* **Your instructions**:
Below, locate the line that contains "Colleague: By the". Repeat exactly from that line to the line that contains "Scientist: The binder's", inclusive, leaving out the pictures.
BEGIN Extracted records
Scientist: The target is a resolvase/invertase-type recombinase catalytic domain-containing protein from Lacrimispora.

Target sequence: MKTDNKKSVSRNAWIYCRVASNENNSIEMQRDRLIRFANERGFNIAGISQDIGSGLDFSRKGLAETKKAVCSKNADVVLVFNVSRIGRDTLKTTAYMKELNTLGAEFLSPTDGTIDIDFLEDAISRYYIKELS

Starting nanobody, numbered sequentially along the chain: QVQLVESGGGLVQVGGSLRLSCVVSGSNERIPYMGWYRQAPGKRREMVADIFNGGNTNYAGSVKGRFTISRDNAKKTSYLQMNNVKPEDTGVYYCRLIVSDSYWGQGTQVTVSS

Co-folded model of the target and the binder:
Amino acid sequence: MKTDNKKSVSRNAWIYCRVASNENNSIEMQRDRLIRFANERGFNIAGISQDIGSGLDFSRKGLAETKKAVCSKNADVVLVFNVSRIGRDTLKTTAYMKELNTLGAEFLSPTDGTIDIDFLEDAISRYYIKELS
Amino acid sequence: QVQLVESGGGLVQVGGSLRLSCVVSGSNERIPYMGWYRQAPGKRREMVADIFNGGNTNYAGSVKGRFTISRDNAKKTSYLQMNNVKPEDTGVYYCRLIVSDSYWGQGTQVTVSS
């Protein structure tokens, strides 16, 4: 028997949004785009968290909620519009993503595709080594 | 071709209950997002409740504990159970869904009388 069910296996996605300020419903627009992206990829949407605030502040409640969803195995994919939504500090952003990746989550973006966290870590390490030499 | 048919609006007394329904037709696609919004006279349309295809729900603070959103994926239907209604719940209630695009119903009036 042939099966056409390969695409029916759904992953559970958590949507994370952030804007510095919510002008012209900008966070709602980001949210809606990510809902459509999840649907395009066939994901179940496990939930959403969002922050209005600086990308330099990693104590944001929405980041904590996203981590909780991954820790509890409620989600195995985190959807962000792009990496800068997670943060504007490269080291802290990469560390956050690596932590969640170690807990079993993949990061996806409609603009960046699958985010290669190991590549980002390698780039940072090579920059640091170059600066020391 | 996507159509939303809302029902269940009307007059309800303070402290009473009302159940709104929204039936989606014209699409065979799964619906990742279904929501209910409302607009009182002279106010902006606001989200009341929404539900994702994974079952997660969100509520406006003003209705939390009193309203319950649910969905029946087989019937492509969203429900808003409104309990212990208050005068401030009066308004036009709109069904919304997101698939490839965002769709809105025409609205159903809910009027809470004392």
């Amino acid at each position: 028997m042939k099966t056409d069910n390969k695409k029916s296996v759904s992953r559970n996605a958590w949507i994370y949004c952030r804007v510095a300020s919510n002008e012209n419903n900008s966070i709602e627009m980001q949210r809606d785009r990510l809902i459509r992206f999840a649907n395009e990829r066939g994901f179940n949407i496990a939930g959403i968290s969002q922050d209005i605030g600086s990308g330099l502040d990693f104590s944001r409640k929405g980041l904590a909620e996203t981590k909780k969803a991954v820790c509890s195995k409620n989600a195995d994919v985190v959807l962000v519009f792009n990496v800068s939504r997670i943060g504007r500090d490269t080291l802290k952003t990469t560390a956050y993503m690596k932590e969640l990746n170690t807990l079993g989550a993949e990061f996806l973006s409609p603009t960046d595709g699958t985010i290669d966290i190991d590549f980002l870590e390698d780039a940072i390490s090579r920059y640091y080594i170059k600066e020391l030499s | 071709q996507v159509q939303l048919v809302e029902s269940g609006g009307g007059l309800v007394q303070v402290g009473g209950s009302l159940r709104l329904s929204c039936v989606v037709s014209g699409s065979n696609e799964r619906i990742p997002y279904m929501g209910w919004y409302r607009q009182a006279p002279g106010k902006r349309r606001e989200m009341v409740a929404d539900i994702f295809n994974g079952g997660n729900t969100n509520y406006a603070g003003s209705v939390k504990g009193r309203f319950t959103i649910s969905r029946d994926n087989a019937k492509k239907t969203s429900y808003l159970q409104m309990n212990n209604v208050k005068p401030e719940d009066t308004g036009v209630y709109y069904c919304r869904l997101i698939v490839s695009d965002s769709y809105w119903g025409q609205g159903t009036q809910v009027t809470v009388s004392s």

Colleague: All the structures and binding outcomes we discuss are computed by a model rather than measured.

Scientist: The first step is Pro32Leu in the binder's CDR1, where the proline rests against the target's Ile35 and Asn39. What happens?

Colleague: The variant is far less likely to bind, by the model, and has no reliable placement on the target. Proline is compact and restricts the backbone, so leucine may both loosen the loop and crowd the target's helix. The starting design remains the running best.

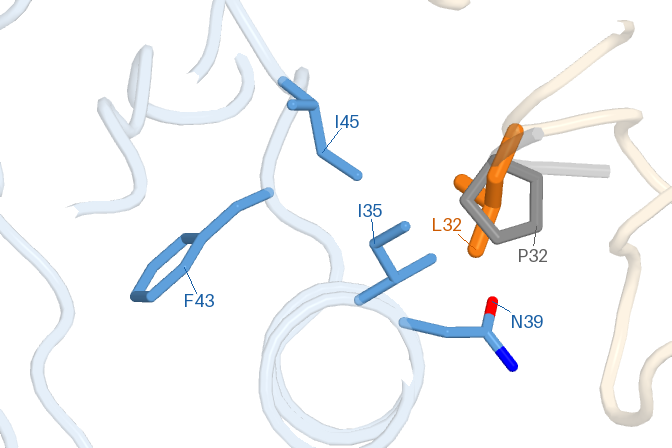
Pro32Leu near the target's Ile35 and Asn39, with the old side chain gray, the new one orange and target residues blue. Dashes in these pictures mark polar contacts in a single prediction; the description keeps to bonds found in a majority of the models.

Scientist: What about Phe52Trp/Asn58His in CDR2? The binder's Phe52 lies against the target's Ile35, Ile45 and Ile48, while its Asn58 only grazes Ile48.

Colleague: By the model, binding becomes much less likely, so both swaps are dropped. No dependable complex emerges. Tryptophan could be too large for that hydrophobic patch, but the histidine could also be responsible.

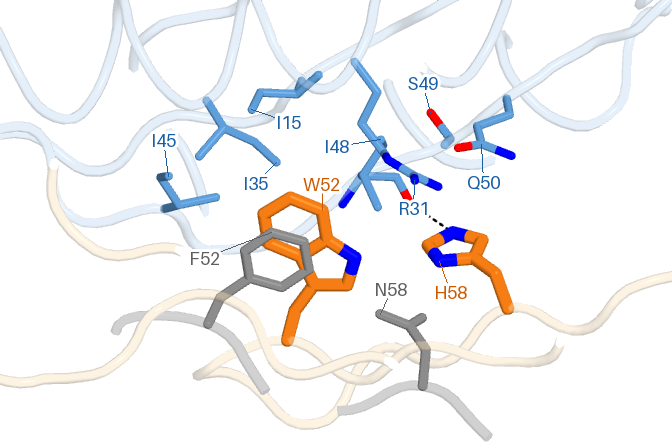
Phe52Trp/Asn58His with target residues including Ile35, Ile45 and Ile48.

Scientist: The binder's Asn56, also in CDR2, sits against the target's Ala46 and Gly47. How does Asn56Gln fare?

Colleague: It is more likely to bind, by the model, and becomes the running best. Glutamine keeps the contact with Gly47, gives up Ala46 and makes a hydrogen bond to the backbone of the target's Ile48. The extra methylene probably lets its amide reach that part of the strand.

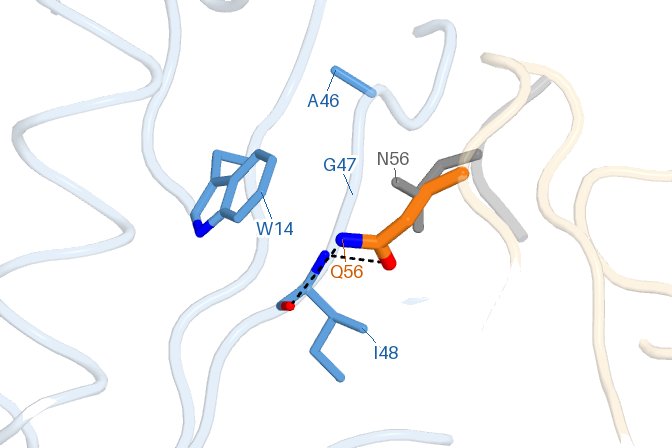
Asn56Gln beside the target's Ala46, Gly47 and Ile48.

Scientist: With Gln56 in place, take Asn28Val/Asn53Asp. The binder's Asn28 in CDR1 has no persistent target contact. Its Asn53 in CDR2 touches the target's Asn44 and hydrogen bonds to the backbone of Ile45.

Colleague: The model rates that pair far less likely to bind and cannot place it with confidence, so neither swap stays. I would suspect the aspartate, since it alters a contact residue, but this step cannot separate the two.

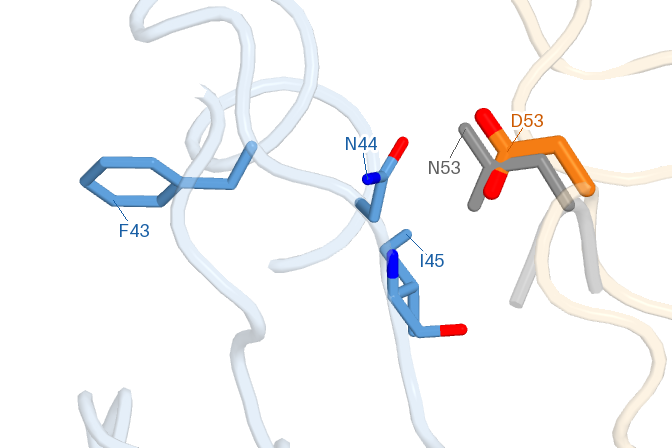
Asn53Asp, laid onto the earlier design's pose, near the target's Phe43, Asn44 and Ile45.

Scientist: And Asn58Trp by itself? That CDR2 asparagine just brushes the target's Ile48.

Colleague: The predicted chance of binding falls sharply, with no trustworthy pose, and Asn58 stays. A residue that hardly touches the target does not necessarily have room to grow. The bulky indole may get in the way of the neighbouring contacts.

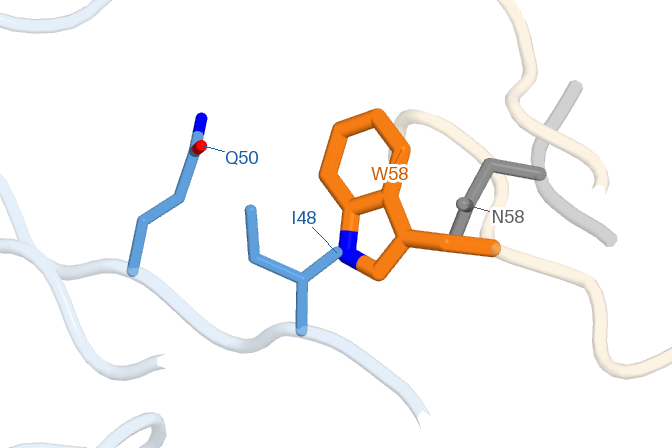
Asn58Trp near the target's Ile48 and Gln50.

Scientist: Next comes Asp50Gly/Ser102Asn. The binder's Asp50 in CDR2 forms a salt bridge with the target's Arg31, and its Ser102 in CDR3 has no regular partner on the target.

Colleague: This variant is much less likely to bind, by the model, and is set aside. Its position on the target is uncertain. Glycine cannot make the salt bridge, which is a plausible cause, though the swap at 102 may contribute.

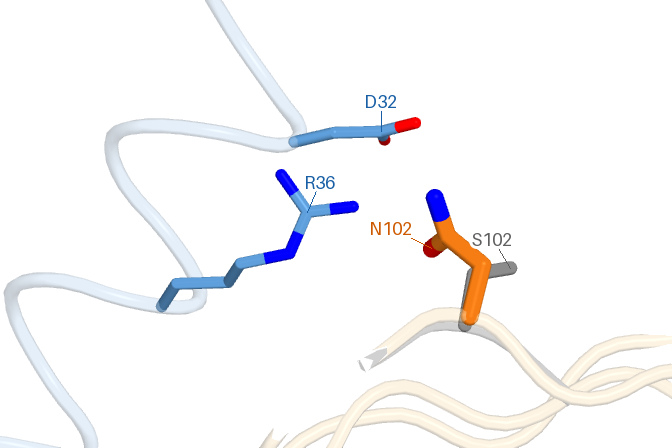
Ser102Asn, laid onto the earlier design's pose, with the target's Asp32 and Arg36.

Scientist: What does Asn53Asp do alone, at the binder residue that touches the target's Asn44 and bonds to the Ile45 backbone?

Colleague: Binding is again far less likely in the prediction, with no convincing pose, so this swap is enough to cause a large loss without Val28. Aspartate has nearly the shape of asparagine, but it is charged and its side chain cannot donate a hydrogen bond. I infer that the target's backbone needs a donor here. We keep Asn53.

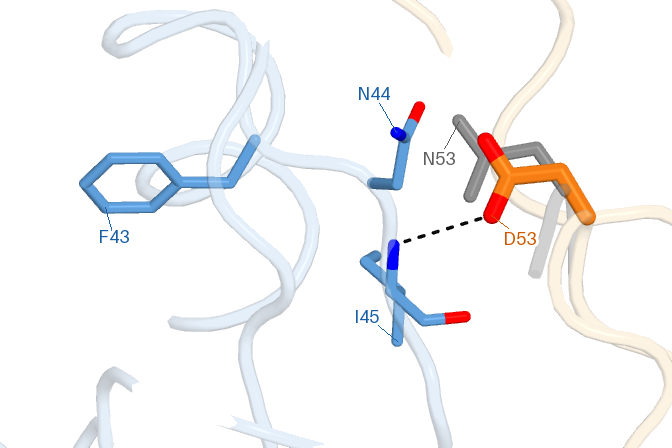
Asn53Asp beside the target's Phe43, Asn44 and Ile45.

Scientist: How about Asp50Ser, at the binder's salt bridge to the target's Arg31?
END Extracted records
* **The completed task**:
Colleague: By the model, binding becomes much less likely, so both swaps are dropped. No dependable complex emerges. Tryptophan could be too large for that hydrophobic patch, but the histidine could also be responsible.

Phe52Trp/Asn58His with target residues including Ile35, Ile45 and Ile48.

Scientist: The binder's Asn56, also in CDR2, sits against the target's Ala46 and Gly47. How does Asn56Gln fare?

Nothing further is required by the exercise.